- **Records contained in a dataset**
-=-=-

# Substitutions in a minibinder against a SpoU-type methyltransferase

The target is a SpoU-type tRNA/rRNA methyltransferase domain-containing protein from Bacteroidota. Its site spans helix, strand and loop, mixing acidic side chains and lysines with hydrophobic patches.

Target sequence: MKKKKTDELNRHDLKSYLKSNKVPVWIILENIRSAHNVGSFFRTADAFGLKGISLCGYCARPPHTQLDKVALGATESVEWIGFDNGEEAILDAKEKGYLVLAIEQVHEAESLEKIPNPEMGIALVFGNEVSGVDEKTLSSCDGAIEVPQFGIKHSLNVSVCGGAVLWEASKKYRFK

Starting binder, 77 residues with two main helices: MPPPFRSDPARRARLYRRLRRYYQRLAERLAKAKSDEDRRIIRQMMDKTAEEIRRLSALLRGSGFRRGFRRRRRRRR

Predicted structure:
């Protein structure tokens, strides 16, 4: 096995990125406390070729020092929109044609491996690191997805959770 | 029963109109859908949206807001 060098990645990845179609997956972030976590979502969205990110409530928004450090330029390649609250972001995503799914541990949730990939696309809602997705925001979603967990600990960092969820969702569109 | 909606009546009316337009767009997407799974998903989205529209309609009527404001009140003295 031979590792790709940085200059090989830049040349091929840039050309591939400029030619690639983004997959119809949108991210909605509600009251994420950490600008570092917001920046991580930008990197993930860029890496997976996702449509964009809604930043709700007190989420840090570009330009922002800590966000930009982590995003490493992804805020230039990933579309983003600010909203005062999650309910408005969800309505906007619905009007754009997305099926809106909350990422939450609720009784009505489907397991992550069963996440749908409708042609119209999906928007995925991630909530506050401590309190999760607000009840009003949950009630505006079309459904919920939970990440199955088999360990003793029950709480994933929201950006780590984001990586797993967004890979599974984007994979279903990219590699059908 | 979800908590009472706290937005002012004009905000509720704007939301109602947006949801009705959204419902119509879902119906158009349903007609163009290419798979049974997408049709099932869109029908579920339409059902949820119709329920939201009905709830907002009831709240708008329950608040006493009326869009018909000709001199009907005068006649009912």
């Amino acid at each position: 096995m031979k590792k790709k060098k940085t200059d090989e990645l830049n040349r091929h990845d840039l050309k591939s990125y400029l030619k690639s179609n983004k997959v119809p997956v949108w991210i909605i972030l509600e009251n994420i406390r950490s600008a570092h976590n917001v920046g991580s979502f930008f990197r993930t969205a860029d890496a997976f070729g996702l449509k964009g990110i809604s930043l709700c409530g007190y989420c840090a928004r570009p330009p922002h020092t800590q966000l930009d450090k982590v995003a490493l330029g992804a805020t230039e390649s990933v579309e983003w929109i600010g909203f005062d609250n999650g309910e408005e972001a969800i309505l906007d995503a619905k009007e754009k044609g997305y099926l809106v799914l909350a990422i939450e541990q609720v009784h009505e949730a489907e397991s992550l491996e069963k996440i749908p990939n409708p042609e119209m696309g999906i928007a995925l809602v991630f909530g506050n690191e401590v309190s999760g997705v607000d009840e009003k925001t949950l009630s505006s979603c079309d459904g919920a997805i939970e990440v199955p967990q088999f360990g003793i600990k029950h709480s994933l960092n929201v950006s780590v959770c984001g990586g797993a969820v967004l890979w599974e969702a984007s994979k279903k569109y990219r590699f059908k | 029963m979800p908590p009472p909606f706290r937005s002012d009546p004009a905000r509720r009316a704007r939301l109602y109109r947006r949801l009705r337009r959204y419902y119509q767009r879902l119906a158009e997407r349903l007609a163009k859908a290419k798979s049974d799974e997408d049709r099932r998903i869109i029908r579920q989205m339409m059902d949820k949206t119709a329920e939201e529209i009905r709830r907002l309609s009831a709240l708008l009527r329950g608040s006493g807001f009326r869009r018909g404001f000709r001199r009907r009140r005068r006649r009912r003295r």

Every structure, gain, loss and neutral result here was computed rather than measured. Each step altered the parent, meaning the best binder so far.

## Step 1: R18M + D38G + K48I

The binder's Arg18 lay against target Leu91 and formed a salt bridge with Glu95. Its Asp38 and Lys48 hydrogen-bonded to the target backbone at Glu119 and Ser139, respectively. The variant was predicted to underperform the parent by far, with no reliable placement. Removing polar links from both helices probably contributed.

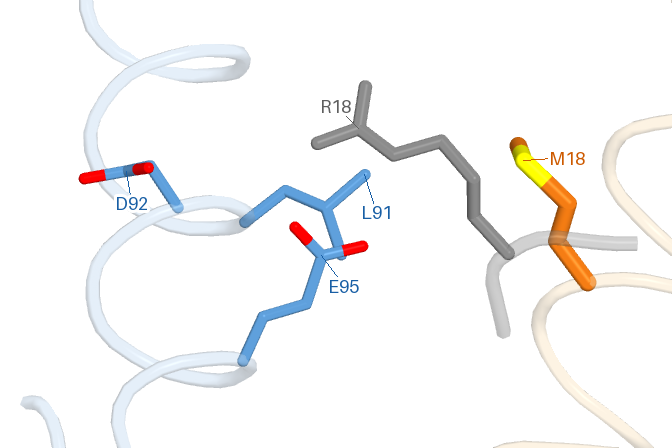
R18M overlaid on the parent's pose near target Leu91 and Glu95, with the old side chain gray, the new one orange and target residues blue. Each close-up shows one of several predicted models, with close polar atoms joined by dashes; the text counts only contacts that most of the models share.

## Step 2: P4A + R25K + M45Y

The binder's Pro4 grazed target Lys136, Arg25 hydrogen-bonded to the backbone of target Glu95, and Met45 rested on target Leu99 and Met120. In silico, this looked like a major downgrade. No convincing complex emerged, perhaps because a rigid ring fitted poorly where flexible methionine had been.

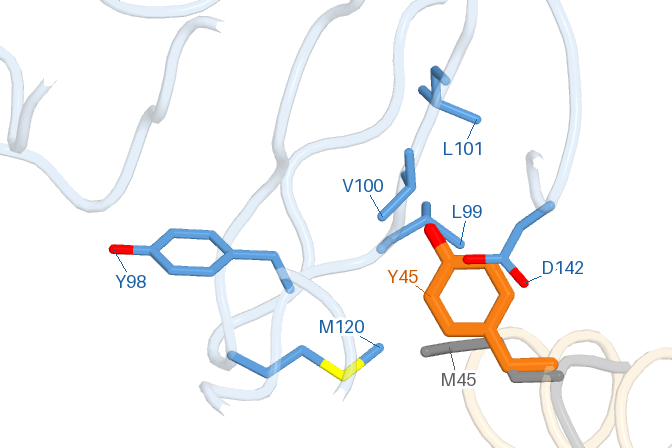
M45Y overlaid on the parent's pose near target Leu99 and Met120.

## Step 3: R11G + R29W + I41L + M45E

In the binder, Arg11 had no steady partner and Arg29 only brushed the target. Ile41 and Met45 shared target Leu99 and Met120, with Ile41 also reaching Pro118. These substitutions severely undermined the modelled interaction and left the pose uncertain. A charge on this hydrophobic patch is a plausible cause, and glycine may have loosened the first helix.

-=-=-

In the records above, transcribe exactly the lines from the one containing "The binder's Pro4" through the last line, both included, and skip the pictures.

- **Response below**
The binder's Pro4 grazed target Lys136, Arg25 hydrogen-bonded to the backbone of target Glu95, and Met45 rested on target Leu99 and Met120. In silico, this looked like a major downgrade. No convincing complex emerged, perhaps because a rigid ring fitted poorly where flexible methionine had been.

M45Y overlaid on the parent's pose near target Leu99 and Met120.

## Step 3: R11G + R29W + I41L + M45E

In the binder, Arg11 had no steady partner and Arg29 only brushed the target. Ile41 and Met45 shared target Leu99 and Met120, with Ile41 also reaching Pro118. These substitutions severely undermined the modelled interaction and left the pose uncertain. A charge on this hydrophobic patch is a plausible cause, and glycine may have loosened the first helix.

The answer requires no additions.